[[ Data excerpts open ]]

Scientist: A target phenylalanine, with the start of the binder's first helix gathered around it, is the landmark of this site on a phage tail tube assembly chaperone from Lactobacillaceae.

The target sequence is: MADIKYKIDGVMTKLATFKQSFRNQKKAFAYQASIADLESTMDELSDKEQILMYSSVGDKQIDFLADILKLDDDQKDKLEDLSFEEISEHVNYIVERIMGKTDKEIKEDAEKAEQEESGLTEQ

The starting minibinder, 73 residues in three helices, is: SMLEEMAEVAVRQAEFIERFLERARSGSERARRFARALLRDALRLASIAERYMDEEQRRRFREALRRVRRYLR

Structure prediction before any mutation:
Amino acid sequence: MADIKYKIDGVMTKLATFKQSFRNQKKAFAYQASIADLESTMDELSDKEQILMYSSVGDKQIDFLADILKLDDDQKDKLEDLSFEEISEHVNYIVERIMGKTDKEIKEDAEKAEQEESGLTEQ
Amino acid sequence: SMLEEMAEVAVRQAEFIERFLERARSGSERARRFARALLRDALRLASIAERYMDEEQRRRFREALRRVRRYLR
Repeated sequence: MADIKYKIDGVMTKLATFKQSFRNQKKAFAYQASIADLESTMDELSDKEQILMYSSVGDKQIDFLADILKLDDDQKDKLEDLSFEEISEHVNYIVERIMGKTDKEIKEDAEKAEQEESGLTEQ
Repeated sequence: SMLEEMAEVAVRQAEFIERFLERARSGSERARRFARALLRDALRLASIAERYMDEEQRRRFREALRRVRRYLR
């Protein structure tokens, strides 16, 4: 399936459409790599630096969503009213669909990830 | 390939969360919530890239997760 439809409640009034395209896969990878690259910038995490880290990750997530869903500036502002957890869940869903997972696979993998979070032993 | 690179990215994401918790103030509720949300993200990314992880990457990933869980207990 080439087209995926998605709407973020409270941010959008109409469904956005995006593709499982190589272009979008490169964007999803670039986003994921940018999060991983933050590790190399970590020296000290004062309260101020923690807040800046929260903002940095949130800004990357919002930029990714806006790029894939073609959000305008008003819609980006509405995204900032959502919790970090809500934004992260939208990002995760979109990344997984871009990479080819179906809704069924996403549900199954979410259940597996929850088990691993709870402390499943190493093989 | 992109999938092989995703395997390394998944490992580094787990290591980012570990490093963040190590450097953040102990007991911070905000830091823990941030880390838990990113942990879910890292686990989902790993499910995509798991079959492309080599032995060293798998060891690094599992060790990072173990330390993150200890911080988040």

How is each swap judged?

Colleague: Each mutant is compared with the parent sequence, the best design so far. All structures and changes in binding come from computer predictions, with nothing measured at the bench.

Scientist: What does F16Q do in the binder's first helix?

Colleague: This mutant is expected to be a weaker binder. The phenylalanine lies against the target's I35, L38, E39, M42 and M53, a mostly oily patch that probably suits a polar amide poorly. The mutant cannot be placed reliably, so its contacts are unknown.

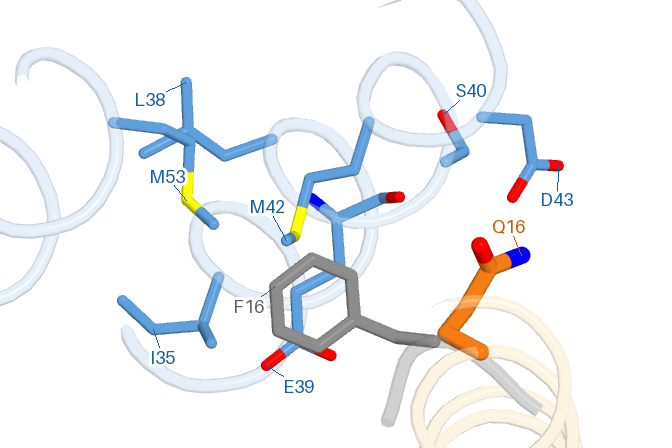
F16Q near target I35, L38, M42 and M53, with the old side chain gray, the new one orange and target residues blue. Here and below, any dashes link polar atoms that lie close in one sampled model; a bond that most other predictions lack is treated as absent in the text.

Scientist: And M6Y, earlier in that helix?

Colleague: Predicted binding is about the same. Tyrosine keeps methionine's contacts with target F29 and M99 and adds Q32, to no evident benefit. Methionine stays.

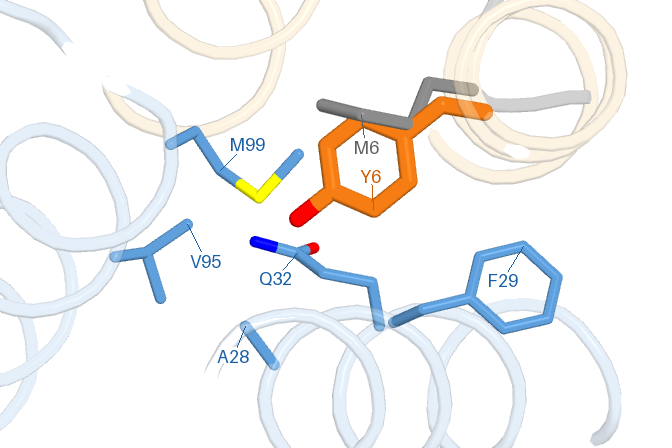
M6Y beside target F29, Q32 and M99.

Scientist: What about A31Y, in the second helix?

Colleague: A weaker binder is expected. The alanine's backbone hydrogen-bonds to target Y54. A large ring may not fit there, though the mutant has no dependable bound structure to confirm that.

[[ Data excerpts closed ]]
[[ Data excerpts open ]]

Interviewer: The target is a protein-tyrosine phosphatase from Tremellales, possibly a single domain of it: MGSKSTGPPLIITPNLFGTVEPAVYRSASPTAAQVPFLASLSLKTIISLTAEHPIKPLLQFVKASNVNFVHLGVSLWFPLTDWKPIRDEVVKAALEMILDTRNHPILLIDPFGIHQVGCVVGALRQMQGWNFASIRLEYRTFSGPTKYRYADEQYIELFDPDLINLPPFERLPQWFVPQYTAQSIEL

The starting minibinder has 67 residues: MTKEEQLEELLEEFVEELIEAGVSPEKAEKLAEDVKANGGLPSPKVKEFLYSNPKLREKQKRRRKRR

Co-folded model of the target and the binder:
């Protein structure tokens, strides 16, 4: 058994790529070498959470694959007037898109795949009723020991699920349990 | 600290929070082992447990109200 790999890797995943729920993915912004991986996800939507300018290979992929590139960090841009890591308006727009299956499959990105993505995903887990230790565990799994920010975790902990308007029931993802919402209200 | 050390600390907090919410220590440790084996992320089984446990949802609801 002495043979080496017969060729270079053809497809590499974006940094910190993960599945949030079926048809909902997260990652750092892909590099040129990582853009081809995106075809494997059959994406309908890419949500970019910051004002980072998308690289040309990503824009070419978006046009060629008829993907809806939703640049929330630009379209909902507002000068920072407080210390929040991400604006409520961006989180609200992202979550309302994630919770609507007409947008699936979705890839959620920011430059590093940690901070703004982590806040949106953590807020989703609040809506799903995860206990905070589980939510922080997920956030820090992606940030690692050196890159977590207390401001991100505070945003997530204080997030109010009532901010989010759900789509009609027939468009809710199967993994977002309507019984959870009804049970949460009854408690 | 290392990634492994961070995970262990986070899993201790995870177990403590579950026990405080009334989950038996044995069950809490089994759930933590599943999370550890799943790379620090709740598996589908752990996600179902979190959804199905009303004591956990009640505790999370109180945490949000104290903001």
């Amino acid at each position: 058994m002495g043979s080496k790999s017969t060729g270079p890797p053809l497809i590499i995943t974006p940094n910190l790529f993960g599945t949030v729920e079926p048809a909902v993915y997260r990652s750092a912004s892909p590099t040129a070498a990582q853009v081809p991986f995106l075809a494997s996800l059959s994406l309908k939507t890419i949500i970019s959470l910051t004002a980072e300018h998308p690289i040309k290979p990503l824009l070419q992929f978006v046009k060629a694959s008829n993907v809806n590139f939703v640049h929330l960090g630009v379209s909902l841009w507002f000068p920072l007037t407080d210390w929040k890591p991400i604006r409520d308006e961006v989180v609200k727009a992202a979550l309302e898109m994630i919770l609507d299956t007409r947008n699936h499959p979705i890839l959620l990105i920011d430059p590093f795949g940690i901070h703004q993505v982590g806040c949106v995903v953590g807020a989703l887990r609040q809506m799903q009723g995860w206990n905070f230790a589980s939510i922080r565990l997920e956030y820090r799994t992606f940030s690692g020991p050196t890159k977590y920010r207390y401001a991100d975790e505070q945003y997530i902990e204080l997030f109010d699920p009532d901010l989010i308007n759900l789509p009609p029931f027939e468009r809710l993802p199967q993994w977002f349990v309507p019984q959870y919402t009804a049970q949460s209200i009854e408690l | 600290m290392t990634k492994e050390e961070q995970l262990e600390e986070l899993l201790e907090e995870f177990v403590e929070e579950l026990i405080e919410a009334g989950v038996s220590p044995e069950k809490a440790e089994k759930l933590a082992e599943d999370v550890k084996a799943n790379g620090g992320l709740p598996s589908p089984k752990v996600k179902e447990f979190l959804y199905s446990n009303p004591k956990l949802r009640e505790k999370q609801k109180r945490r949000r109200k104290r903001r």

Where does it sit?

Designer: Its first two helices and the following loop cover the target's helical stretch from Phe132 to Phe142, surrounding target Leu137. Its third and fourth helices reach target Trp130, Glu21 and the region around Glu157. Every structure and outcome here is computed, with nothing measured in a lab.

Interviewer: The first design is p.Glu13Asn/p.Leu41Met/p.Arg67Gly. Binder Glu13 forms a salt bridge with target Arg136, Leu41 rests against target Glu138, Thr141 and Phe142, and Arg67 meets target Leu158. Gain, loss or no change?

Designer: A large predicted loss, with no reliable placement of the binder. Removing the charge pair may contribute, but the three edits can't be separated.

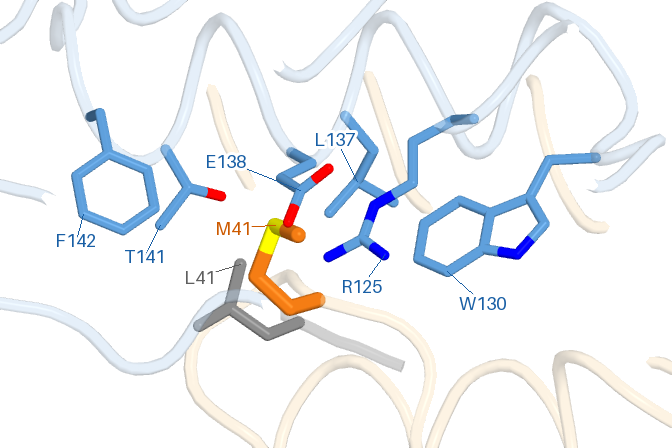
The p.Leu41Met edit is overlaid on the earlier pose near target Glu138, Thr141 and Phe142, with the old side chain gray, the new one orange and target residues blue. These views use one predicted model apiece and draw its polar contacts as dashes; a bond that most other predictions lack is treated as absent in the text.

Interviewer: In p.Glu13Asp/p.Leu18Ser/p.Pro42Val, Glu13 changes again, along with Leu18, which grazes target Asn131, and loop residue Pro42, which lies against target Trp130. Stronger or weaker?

[[ Data excerpts closed ]]

- _What this task involves_:
The result should be an exact copy of only the lines above from the one that holds "Scientist: And M6Y, earlier in that helix?" through the one that holds "Colleague: A weaker", both ends included, without pictures.

- _Your solution_:
Scientist: And M6Y, earlier in that helix?

Colleague: Predicted binding is about the same. Tyrosine keeps methionine's contacts with target F29 and M99 and adds Q32, to no evident benefit. Methionine stays.

M6Y beside target F29, Q32 and M99.

Scientist: What about A31Y, in the second helix?

Colleague: A weaker binder is expected. The alanine's backbone hydrogen-bonds to target Y54. A large ring may not fit there, though the mutant has no dependable bound structure to confirm that.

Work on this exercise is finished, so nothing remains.